--- DATA EXTRACT ---

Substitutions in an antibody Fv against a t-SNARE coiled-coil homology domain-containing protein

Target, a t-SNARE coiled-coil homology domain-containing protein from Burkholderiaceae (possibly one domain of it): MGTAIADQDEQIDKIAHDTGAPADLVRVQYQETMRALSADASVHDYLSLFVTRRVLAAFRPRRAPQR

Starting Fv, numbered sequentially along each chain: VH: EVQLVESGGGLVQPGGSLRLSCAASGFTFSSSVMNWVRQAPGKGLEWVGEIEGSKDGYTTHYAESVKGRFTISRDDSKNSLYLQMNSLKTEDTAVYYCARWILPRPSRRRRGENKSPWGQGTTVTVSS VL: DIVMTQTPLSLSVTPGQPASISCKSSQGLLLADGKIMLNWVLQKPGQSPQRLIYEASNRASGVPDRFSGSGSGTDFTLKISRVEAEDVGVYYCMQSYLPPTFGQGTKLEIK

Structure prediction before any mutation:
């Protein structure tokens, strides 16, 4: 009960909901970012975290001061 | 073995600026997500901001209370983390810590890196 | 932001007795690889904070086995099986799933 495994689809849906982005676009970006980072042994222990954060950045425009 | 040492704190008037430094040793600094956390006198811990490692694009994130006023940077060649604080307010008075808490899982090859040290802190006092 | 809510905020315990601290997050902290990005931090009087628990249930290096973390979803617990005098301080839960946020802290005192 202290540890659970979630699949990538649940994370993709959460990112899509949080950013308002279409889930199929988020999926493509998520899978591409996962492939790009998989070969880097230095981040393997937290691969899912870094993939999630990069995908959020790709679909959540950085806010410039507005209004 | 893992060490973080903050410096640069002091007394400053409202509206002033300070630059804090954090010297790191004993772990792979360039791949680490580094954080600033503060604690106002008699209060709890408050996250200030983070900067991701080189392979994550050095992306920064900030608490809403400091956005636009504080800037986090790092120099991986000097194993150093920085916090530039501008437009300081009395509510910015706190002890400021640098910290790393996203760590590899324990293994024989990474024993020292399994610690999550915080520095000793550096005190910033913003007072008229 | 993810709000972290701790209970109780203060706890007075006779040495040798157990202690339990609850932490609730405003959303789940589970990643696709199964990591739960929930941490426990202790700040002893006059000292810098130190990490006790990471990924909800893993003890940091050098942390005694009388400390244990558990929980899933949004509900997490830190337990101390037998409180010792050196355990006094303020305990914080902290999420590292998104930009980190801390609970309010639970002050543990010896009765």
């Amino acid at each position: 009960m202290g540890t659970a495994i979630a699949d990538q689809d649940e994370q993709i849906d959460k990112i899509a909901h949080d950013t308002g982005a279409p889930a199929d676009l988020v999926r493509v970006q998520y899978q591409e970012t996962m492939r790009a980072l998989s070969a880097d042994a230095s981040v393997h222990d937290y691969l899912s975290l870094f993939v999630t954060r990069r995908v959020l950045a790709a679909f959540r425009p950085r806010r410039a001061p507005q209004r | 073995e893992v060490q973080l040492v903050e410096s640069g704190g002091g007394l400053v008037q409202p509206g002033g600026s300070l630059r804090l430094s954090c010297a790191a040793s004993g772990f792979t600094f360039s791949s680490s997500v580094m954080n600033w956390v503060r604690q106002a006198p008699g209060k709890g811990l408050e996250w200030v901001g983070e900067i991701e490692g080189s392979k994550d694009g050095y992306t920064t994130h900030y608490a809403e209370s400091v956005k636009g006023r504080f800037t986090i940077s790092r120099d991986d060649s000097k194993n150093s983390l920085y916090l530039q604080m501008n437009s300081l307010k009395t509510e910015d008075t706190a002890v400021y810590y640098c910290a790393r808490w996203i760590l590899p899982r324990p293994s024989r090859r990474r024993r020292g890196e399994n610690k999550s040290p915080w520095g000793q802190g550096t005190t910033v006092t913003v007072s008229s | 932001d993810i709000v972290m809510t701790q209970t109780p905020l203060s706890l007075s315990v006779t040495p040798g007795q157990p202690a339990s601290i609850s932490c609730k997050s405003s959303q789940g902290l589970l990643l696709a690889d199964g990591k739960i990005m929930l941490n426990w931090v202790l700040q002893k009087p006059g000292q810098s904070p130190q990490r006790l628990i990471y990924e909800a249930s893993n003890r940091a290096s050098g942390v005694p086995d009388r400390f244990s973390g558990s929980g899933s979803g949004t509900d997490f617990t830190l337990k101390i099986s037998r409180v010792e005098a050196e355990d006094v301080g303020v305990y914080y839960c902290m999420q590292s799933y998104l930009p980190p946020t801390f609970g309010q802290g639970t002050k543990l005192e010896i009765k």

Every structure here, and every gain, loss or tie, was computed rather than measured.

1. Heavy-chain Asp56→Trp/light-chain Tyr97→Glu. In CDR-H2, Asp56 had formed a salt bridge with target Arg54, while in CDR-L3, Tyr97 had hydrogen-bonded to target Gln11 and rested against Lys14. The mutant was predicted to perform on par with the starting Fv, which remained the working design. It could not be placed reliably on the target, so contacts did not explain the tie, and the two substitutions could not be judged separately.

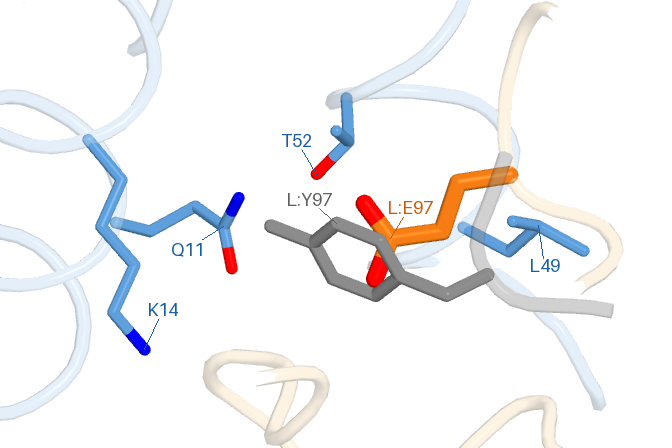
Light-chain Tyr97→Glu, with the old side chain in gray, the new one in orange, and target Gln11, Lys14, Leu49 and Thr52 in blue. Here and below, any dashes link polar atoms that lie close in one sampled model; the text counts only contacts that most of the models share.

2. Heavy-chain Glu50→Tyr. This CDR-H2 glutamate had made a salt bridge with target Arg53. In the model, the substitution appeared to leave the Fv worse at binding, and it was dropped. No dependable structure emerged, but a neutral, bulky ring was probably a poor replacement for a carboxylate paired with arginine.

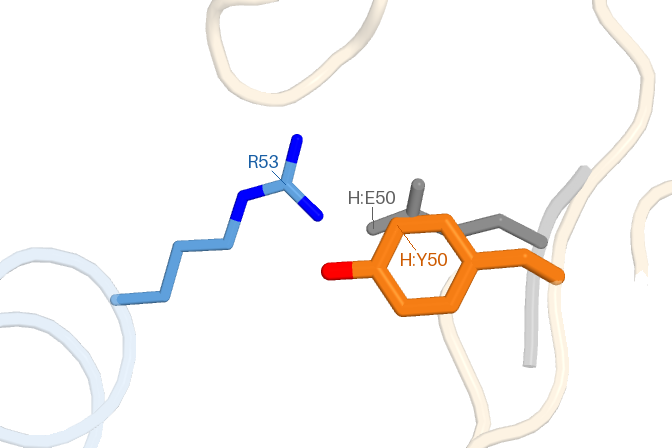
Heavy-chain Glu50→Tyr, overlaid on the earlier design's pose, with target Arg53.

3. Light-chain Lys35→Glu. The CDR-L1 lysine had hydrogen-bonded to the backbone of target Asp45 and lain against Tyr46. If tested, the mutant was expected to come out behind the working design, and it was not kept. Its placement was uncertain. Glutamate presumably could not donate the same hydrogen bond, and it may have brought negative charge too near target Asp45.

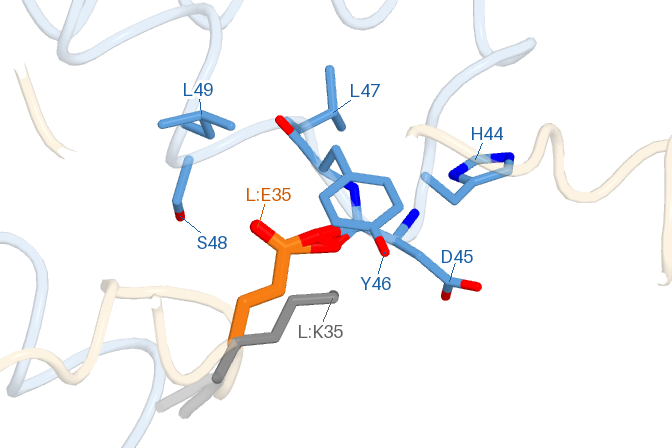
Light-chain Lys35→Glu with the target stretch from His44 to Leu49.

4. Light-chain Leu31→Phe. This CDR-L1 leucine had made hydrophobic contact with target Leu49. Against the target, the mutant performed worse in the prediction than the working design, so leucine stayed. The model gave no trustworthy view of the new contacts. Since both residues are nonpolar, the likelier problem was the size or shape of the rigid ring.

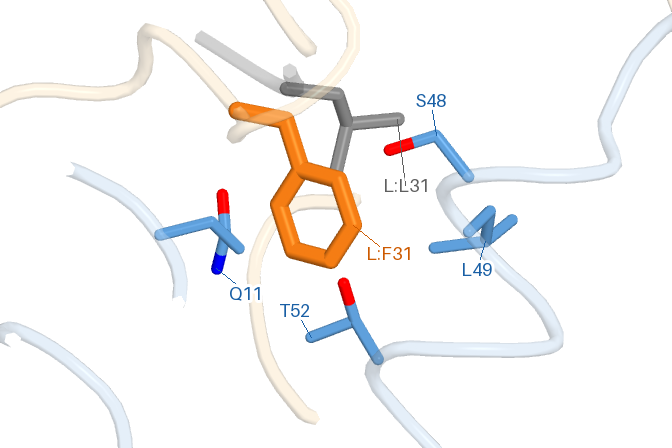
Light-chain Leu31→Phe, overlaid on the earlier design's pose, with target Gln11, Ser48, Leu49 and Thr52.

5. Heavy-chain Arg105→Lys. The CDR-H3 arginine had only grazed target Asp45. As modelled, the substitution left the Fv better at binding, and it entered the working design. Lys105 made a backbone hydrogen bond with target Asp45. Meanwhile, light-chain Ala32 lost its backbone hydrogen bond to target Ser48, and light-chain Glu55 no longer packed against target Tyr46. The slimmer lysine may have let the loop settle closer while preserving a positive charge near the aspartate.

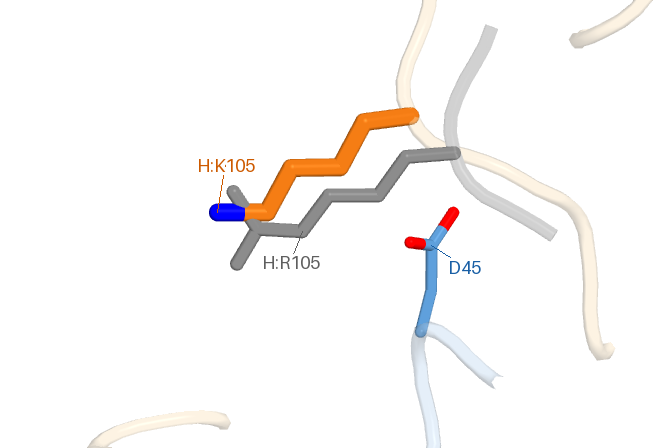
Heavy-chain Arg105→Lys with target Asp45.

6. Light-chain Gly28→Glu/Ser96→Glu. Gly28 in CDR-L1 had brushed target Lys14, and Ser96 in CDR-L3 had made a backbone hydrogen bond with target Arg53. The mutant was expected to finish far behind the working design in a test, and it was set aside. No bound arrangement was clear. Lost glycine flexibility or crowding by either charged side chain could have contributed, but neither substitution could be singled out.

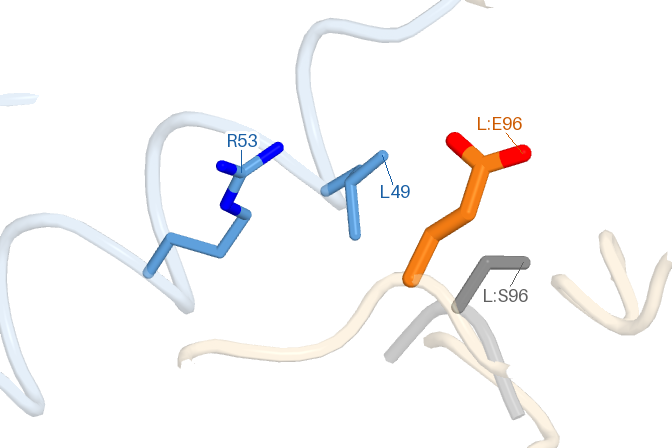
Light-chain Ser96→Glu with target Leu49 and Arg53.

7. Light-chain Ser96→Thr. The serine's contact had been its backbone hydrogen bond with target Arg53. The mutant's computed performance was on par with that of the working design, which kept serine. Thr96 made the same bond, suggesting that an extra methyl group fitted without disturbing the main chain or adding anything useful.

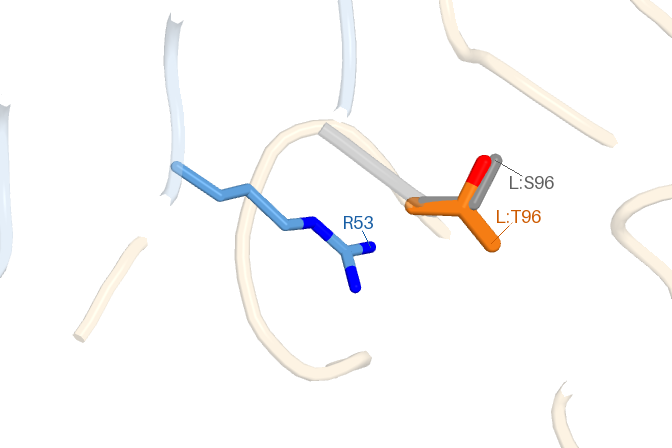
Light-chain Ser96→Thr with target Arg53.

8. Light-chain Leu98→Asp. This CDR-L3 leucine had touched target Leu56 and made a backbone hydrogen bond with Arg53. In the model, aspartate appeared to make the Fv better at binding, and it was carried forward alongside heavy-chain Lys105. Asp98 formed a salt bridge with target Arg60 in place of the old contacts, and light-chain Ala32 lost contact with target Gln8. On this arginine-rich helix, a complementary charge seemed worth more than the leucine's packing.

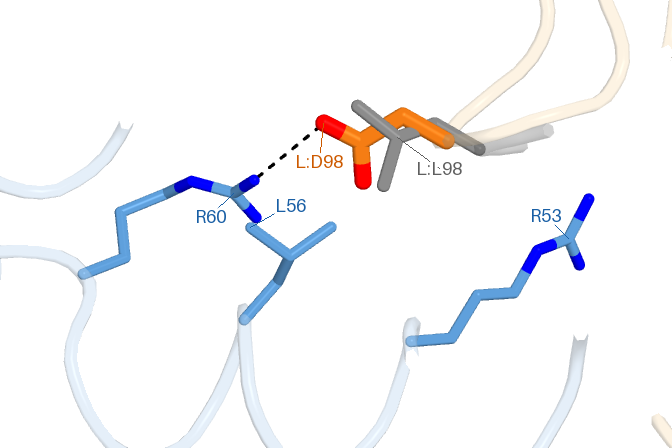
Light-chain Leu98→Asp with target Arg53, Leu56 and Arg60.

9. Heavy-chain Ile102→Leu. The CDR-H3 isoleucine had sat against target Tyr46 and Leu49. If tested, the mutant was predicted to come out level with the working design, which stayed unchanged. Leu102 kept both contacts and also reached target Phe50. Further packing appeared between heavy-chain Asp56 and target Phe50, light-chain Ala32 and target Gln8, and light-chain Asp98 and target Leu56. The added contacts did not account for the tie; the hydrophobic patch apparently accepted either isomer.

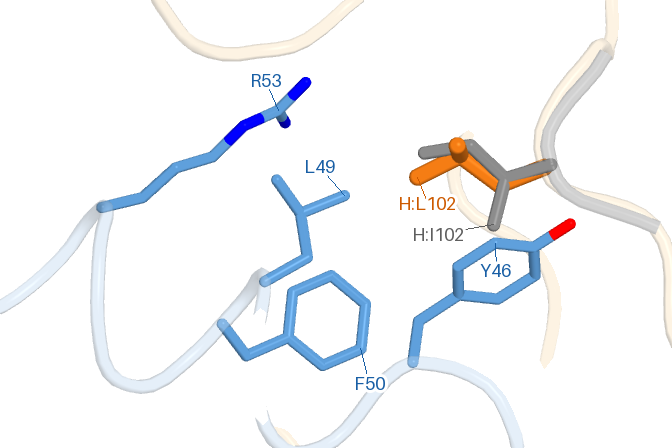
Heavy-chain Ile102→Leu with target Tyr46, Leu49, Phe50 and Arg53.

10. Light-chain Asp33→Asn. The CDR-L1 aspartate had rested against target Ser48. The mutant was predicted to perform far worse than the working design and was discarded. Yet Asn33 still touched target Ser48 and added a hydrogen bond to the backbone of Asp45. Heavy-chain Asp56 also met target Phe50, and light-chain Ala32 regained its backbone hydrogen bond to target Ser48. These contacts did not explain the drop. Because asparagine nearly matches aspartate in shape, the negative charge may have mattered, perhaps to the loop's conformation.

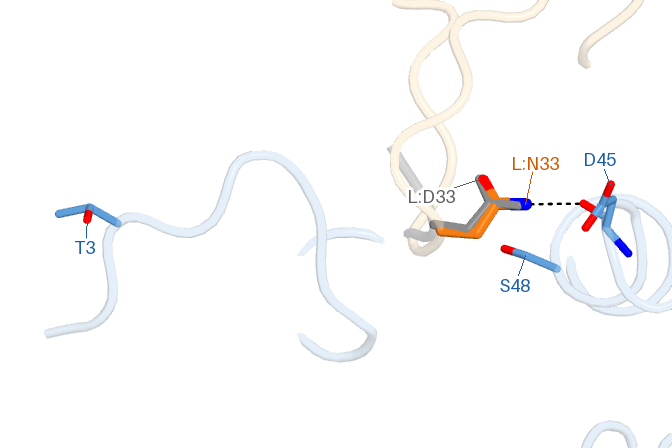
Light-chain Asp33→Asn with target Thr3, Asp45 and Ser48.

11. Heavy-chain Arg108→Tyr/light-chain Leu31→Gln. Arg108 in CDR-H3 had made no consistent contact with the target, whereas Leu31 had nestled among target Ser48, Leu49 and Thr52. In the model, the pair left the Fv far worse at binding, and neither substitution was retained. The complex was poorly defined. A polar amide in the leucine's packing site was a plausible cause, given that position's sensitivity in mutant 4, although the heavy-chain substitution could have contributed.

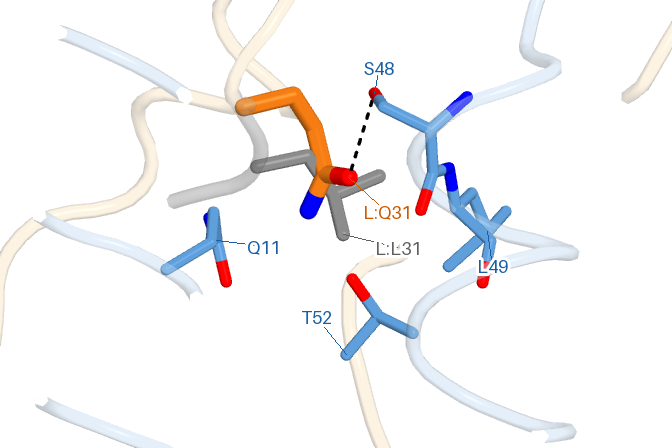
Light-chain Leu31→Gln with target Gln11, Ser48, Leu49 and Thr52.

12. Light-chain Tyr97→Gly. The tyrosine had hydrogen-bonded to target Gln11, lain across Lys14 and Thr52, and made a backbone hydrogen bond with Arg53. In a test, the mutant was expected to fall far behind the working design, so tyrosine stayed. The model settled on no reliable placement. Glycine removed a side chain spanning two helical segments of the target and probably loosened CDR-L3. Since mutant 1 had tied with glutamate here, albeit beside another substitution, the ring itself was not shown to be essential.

---

TASK REQUIREMENTS » Using the entries above, reproduce word for word only the lines from the one that contains "Every structure here, and" to the one that contains "Light-chain Tyr97→Glu, with", both ends included, and drop every picture.

RESULT OF THIS EXERCISE »
Every structure here, and every gain, loss or tie, was computed rather than measured.

1. Heavy-chain Asp56→Trp/light-chain Tyr97→Glu. In CDR-H2, Asp56 had formed a salt bridge with target Arg54, while in CDR-L3, Tyr97 had hydrogen-bonded to target Gln11 and rested against Lys14. The mutant was predicted to perform on par with the starting Fv, which remained the working design. It could not be placed reliably on the target, so contacts did not explain the tie, and the two substitutions could not be judged separately.

Light-chain Tyr97→Glu, with the old side chain in gray, the new one in orange, and target Gln11, Lys14, Leu49 and Thr52 in blue. Here and below, any dashes link polar atoms that lie close in one sampled model; the text counts only contacts that most of the models share.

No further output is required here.